The Normalized Cross Density Functional: A Framework to Quantify Statistical Dependence for Random Processes

This paper proposes a novel multivariate definition of statistical dependence between two continuous random processes (r.p.) using a functional methodology inspired by Alfr\'ed R\'enyi. The argument of the logarithm of mutual information between pairs of samples of a r.p., named here the normalized cross density (NCD), defines a symmetric and self-adjoint positive definite function. We show that maximizing the alternating covariance estimation (ACE) recursion, applied to each of the joint probability density of input sample pairs, obeys all the properties of Renyi's maximal correlation. We propose the NCD's eigenspectrum as a novel multivariate measure of the statistical dependence between the input and output r.p. The multivariate statistical dependence can also be estimated directly from r.p. realizations. The proposed functional maximum correlation algorithm (FMCA) is applied to a machine learning architecture built from two neural networks that learn concurrently by approximating each others' outputs. We prove that the FMCA optimal solution is an equilibrium point that estimates the eigenspectrum of the cross density kernel.

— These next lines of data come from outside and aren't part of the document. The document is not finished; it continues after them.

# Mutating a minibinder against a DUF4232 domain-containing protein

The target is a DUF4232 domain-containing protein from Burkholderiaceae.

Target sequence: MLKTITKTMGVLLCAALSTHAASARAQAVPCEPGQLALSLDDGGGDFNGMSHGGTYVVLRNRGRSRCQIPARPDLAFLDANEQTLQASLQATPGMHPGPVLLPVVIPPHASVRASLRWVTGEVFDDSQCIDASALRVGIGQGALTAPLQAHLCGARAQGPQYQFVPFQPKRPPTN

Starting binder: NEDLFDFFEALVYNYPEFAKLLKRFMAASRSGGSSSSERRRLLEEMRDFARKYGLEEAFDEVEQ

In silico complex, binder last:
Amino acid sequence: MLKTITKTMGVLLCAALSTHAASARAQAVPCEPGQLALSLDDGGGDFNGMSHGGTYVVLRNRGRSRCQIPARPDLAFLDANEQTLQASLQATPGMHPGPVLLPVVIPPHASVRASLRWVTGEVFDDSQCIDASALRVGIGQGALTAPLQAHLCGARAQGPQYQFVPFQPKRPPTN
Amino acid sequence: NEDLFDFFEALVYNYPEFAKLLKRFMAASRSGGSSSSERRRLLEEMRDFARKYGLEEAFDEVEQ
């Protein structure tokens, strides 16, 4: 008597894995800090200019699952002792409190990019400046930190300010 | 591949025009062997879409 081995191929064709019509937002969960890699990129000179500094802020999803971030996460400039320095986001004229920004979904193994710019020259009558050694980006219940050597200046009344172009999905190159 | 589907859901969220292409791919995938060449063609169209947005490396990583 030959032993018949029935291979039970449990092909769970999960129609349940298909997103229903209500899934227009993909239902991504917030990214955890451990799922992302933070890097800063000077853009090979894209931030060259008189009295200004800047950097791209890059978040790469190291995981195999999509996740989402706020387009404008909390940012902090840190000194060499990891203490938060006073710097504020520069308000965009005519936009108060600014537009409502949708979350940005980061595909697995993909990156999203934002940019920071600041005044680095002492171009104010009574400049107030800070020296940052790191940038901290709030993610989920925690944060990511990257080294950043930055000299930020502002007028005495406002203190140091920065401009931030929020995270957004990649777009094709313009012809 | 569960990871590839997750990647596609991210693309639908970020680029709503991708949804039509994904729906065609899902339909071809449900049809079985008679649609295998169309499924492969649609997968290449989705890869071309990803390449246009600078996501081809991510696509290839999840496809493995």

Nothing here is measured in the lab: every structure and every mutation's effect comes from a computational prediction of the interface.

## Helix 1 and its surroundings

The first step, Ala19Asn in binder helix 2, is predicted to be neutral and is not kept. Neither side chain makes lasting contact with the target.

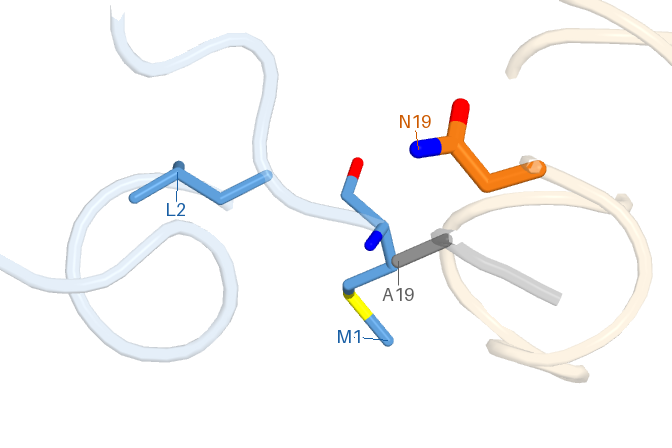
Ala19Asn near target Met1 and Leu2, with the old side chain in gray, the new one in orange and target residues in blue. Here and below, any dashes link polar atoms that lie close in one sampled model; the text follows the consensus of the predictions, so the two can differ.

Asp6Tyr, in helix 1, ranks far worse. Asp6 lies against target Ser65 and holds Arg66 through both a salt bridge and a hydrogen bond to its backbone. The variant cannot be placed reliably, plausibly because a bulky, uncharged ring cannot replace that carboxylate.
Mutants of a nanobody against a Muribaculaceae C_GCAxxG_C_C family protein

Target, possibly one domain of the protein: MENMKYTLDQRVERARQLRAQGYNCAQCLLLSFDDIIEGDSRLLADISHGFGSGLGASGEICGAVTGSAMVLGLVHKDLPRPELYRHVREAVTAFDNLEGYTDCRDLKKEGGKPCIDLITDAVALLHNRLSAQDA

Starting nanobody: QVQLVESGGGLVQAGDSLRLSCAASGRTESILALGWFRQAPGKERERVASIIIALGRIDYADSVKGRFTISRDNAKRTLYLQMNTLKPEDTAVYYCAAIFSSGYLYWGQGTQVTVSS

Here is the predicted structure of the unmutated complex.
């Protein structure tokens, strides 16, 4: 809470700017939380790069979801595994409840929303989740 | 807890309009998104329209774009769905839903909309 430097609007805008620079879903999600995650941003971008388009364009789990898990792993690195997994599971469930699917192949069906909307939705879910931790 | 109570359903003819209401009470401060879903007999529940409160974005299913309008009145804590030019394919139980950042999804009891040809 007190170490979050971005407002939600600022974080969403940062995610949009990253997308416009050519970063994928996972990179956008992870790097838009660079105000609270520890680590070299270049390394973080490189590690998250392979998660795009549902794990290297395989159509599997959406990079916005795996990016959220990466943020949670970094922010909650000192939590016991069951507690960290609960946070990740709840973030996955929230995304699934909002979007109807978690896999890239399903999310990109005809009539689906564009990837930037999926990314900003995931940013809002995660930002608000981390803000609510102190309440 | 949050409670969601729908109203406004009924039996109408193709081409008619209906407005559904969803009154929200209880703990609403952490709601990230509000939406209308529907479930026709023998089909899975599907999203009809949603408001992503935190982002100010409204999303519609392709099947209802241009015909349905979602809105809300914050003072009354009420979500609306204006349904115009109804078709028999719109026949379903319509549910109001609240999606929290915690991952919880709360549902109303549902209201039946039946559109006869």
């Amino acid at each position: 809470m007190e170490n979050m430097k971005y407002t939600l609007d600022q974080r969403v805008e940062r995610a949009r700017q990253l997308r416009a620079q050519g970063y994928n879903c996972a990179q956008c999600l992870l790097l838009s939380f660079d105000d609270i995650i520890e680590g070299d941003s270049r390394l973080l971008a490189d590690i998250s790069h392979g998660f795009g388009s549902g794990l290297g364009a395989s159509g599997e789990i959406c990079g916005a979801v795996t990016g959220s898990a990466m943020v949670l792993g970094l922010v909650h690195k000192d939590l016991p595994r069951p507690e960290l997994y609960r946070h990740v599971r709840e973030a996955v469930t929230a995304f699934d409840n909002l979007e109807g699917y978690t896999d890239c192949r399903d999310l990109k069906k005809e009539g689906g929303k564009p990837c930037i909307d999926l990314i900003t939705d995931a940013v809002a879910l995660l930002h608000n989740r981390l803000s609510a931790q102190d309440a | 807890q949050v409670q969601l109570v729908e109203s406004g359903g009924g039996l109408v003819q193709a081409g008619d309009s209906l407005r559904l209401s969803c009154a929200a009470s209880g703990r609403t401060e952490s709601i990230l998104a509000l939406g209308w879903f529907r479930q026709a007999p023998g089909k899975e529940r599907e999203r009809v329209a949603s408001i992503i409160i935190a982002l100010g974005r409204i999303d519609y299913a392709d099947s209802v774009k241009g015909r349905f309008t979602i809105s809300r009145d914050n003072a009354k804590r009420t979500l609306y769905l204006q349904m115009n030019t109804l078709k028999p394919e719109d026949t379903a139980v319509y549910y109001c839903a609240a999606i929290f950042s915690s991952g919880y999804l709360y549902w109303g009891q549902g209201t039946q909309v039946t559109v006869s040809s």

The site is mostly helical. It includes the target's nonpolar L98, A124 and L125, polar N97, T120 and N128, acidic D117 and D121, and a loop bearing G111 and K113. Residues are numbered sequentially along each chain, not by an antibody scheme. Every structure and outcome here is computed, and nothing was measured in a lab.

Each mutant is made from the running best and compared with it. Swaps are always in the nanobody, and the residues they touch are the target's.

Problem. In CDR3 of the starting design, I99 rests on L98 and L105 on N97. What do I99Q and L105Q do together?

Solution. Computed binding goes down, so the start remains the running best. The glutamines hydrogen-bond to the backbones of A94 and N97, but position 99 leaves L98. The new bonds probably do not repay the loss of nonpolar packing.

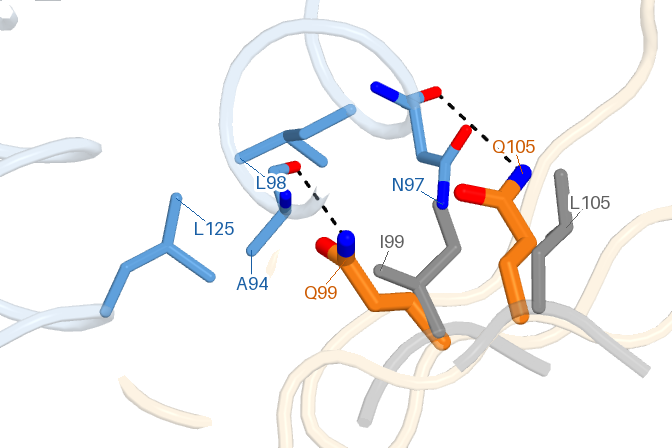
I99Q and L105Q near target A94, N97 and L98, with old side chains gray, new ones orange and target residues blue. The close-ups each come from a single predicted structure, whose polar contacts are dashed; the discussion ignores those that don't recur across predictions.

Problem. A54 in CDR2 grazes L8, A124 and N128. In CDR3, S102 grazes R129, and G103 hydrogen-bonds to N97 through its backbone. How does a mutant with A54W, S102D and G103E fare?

Preliminary results with synthetic data and medium size image datasets corroborate the theory. Four different strategies of applying the cross density kernel are proposed and thoroughly discussed to show the versatility and stability of the methodology, which transcends supervised learning. More specifically, when the two random processes are high-dimensional real-world images and a white uniform noise process, the algorithm learns a factorial code i.e., the occurrence of a code guarantees that a certain input in the training image set was present, which is quite important for feature learning.